--- Provided data ---

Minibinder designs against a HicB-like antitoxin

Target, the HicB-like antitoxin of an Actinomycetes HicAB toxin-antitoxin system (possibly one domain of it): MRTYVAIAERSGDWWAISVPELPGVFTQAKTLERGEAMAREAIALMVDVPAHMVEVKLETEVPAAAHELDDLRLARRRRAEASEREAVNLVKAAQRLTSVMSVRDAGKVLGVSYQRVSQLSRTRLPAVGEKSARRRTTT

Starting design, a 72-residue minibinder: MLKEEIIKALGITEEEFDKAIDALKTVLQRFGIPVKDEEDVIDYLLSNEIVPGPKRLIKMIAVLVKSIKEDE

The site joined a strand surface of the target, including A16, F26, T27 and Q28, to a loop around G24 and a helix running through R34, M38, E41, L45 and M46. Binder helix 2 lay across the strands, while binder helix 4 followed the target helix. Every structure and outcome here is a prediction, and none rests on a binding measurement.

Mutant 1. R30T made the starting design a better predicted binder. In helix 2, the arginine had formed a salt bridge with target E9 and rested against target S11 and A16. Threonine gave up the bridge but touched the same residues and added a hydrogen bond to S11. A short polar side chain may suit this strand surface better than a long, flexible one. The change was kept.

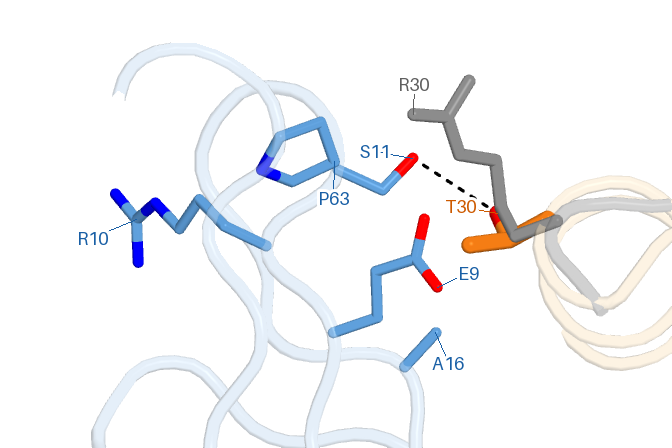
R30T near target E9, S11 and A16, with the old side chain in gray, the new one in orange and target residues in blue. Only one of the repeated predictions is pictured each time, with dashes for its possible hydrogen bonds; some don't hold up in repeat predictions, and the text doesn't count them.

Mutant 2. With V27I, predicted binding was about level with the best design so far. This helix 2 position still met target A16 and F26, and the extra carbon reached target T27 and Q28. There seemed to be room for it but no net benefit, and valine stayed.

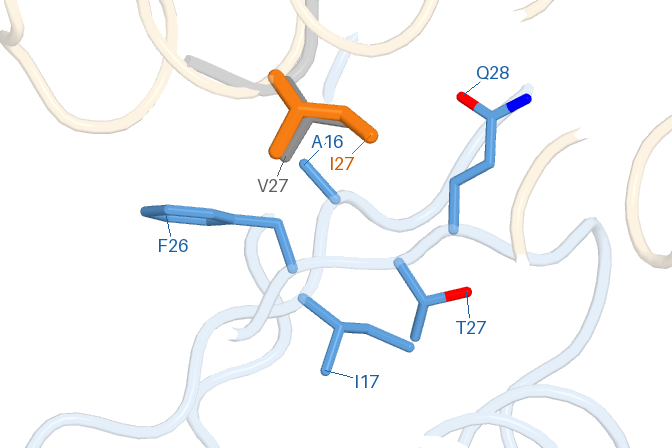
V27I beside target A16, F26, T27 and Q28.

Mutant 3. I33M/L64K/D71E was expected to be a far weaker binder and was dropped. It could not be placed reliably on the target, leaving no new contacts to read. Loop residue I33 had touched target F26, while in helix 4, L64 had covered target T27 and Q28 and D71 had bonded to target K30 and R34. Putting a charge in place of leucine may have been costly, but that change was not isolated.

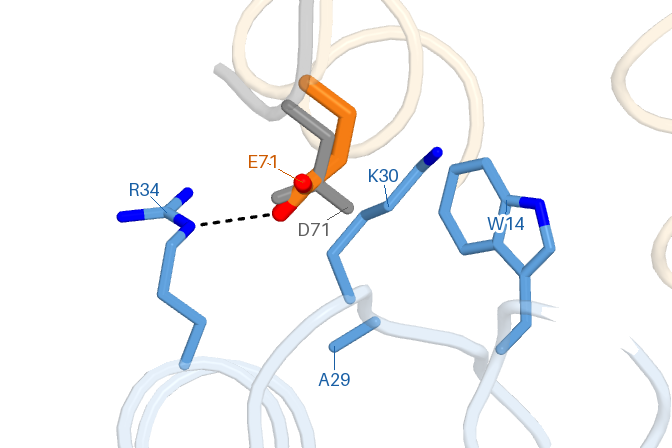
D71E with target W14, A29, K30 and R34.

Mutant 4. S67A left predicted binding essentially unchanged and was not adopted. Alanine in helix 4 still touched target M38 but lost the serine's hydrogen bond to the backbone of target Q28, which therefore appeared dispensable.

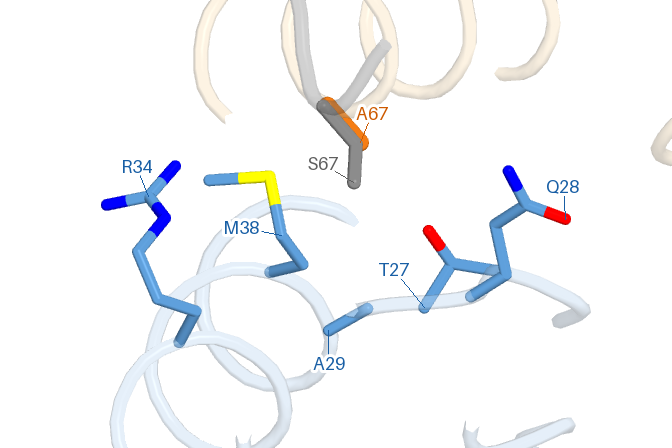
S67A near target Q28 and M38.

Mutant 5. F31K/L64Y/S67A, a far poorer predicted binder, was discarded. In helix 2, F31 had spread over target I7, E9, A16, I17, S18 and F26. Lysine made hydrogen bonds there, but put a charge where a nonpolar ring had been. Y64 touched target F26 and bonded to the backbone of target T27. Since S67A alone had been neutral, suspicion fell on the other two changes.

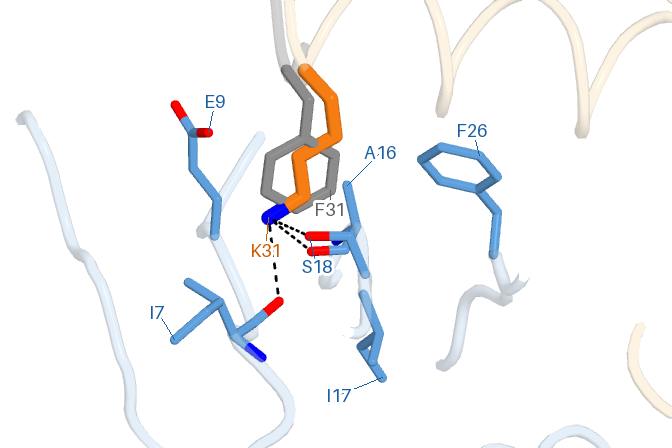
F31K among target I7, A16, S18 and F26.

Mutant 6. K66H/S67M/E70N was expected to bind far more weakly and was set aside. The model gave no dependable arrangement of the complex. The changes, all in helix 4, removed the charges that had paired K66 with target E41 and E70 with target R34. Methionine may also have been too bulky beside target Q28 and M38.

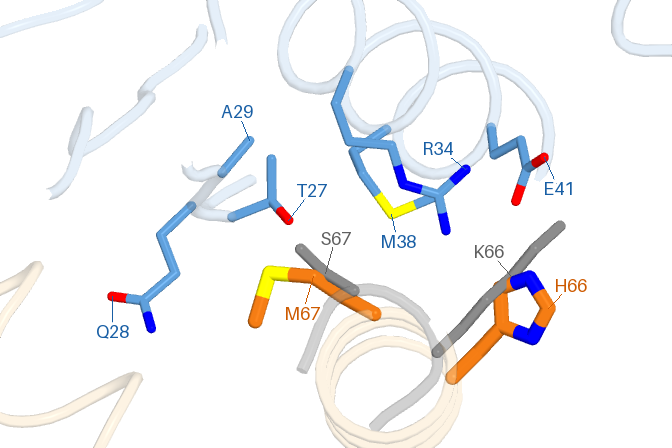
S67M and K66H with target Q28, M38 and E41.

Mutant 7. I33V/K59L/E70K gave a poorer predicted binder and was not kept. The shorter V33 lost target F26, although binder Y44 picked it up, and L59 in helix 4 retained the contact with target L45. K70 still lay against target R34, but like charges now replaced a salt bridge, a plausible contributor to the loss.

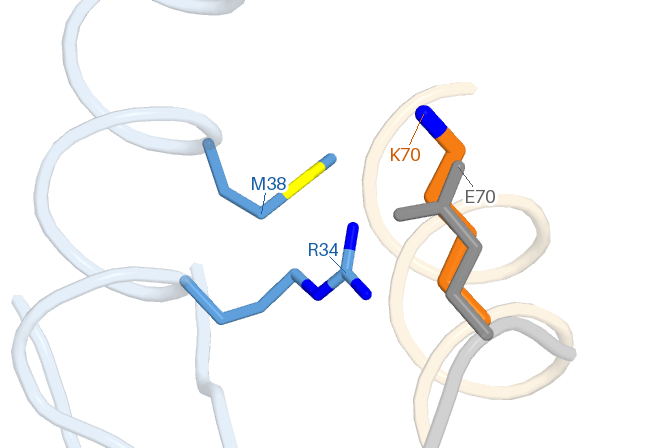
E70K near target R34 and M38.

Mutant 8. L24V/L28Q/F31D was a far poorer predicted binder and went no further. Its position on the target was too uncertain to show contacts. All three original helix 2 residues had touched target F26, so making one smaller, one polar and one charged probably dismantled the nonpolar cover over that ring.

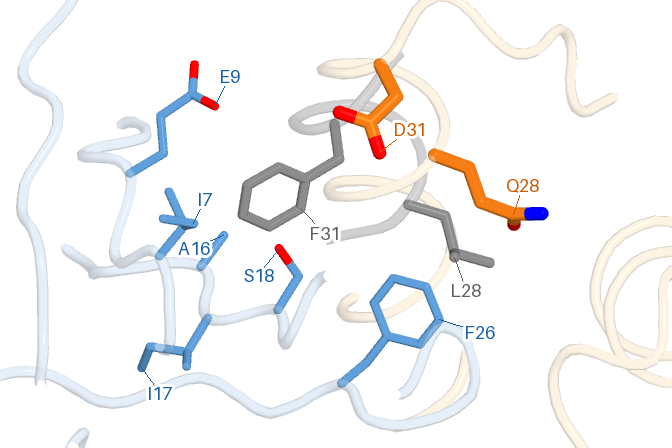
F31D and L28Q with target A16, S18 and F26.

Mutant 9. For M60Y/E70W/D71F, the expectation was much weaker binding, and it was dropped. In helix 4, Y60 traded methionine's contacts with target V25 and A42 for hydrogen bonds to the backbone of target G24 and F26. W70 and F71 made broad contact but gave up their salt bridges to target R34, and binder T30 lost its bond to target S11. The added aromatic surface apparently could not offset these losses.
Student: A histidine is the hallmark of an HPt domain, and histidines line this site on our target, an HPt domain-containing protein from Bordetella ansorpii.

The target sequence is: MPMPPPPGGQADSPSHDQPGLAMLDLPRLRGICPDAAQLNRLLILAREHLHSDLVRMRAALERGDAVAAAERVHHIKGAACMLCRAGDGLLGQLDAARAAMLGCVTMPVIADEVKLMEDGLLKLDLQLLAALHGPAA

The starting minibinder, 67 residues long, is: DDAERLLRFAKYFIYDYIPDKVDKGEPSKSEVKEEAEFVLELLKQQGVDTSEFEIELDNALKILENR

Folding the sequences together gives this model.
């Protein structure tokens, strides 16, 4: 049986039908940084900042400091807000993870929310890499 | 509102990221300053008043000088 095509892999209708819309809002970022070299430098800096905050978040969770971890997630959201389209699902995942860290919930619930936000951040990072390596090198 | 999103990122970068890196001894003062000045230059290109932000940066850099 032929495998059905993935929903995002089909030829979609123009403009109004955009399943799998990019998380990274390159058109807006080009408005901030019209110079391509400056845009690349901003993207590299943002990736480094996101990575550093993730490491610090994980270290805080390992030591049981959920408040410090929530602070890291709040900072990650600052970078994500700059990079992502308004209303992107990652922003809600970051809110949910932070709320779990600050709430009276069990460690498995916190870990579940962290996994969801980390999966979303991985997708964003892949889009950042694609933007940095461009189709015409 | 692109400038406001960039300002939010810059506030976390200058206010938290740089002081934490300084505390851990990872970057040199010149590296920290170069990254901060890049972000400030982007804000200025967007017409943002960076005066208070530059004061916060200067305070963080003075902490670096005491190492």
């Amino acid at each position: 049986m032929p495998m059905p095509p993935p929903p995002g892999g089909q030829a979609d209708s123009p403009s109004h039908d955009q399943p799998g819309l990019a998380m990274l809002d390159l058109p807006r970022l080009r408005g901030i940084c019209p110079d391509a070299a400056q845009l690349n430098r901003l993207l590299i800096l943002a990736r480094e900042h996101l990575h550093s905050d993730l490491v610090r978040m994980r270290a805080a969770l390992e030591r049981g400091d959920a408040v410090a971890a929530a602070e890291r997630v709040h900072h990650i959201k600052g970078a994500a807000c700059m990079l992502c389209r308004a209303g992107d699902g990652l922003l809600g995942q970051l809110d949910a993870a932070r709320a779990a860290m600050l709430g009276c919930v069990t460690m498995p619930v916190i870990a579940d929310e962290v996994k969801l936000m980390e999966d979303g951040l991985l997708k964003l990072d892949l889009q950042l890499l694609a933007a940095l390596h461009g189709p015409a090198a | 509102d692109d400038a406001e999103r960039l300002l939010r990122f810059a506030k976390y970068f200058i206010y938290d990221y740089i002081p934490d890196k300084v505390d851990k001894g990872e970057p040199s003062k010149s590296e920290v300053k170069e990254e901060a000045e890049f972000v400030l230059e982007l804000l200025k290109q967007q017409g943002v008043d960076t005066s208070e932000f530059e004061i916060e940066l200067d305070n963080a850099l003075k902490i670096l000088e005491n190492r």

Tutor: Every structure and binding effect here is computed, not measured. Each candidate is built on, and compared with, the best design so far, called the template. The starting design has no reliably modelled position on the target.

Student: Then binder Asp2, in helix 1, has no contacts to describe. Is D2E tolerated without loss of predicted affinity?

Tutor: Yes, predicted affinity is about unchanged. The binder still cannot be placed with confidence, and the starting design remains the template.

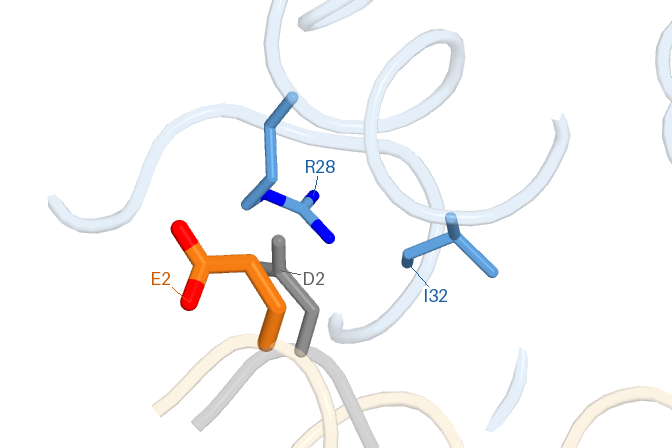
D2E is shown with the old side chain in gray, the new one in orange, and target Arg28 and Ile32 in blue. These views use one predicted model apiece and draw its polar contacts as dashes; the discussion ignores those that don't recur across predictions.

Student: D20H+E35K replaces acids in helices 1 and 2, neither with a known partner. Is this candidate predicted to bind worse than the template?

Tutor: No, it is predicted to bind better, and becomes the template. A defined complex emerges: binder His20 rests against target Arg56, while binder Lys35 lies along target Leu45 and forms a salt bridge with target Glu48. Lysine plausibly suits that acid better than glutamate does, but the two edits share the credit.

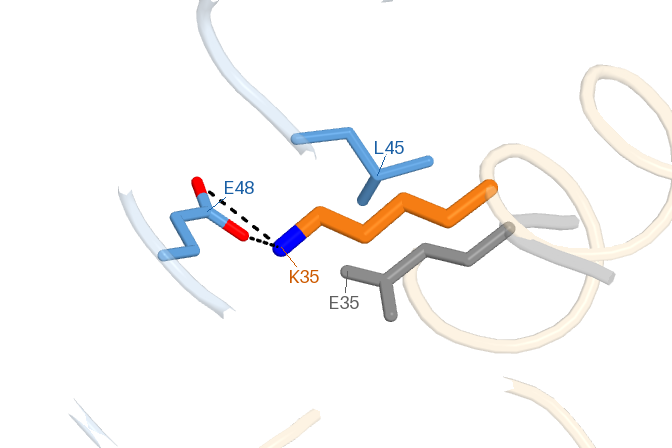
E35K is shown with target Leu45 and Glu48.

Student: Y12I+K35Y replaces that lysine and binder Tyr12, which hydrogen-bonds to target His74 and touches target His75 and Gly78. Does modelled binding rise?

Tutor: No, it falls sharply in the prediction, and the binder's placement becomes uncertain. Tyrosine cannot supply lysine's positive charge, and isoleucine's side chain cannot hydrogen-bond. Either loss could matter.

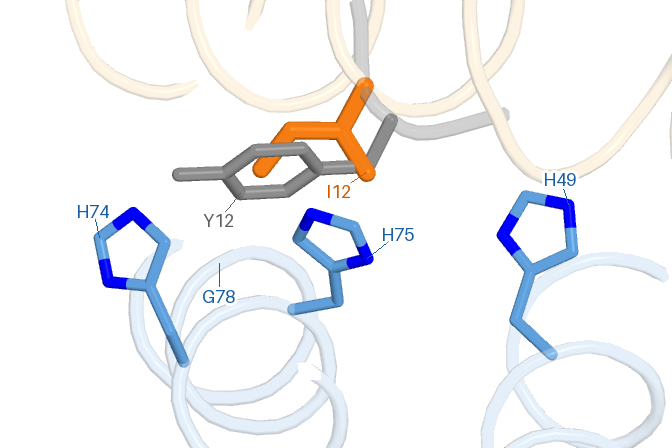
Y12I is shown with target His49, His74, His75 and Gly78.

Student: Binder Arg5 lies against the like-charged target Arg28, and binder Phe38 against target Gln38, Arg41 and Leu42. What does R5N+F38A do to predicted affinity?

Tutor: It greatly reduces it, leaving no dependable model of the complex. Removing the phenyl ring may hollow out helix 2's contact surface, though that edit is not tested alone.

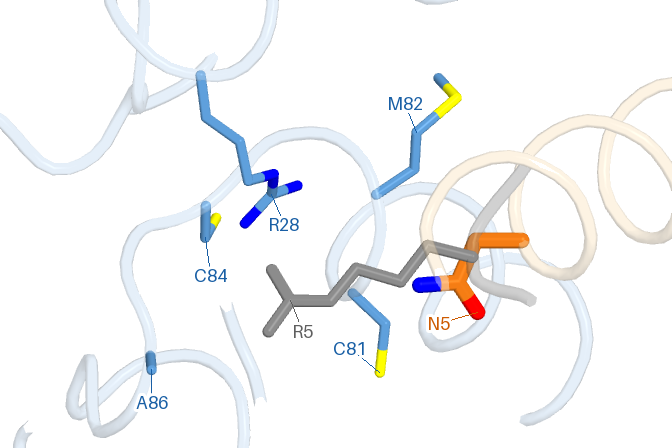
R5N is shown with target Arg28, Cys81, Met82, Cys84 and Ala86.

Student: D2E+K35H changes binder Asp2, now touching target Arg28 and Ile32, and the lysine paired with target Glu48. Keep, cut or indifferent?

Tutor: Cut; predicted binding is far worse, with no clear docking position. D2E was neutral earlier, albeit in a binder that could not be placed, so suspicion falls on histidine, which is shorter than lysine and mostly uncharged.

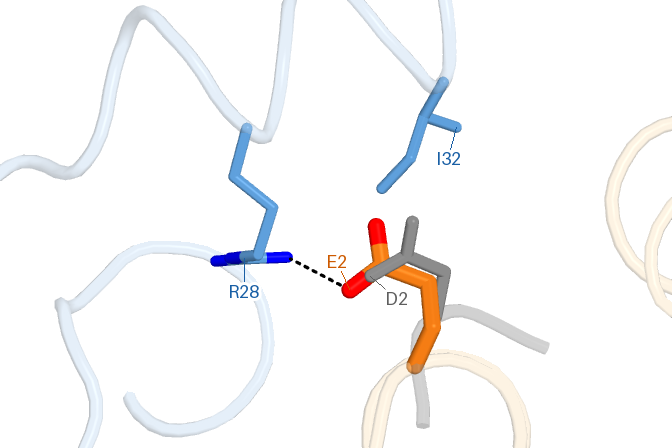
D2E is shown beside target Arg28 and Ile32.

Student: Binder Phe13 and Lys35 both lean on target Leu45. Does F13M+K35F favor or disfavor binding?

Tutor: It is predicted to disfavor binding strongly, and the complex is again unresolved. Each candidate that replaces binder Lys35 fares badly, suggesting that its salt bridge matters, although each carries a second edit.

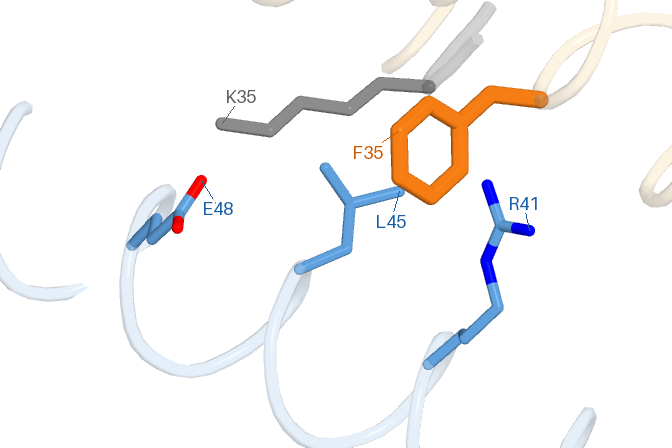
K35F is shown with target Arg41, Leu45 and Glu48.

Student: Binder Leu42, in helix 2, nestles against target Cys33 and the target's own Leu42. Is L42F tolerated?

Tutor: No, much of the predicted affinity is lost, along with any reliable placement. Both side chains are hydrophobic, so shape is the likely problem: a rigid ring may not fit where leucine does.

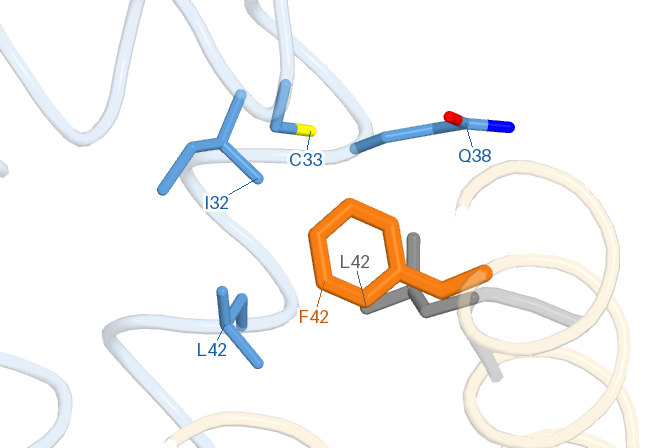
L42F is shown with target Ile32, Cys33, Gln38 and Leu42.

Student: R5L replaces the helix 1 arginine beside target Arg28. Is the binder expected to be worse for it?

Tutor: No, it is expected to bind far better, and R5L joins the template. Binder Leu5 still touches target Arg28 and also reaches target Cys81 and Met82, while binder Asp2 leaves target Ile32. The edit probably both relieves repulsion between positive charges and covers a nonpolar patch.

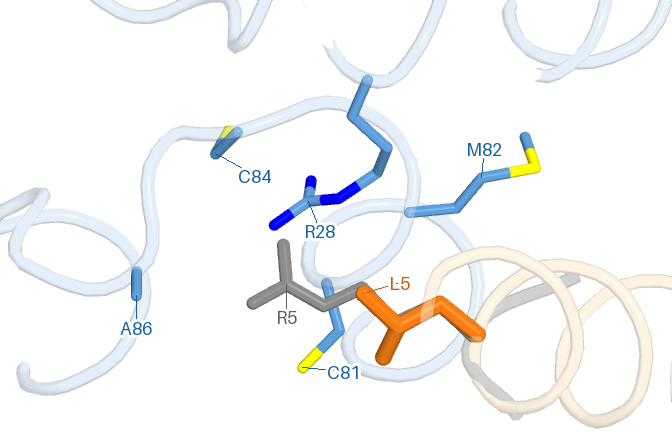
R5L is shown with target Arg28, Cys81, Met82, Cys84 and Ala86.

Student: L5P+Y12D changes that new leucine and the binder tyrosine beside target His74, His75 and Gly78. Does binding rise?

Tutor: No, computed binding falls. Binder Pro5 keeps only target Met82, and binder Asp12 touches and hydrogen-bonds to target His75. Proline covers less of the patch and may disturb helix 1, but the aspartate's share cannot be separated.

---

Work task: From the entries above, extract only the lines running from the one containing "Tutor: Every structure" through the one containing "Student: Then binder", inclusive.

Answer area:
Tutor: Every structure and binding effect here is computed, not measured. Each candidate is built on, and compared with, the best design so far, called the template. The starting design has no reliably modelled position on the target.

Student: Then binder Asp2, in helix 1, has no contacts to describe. Is D2E tolerated without loss of predicted affinity?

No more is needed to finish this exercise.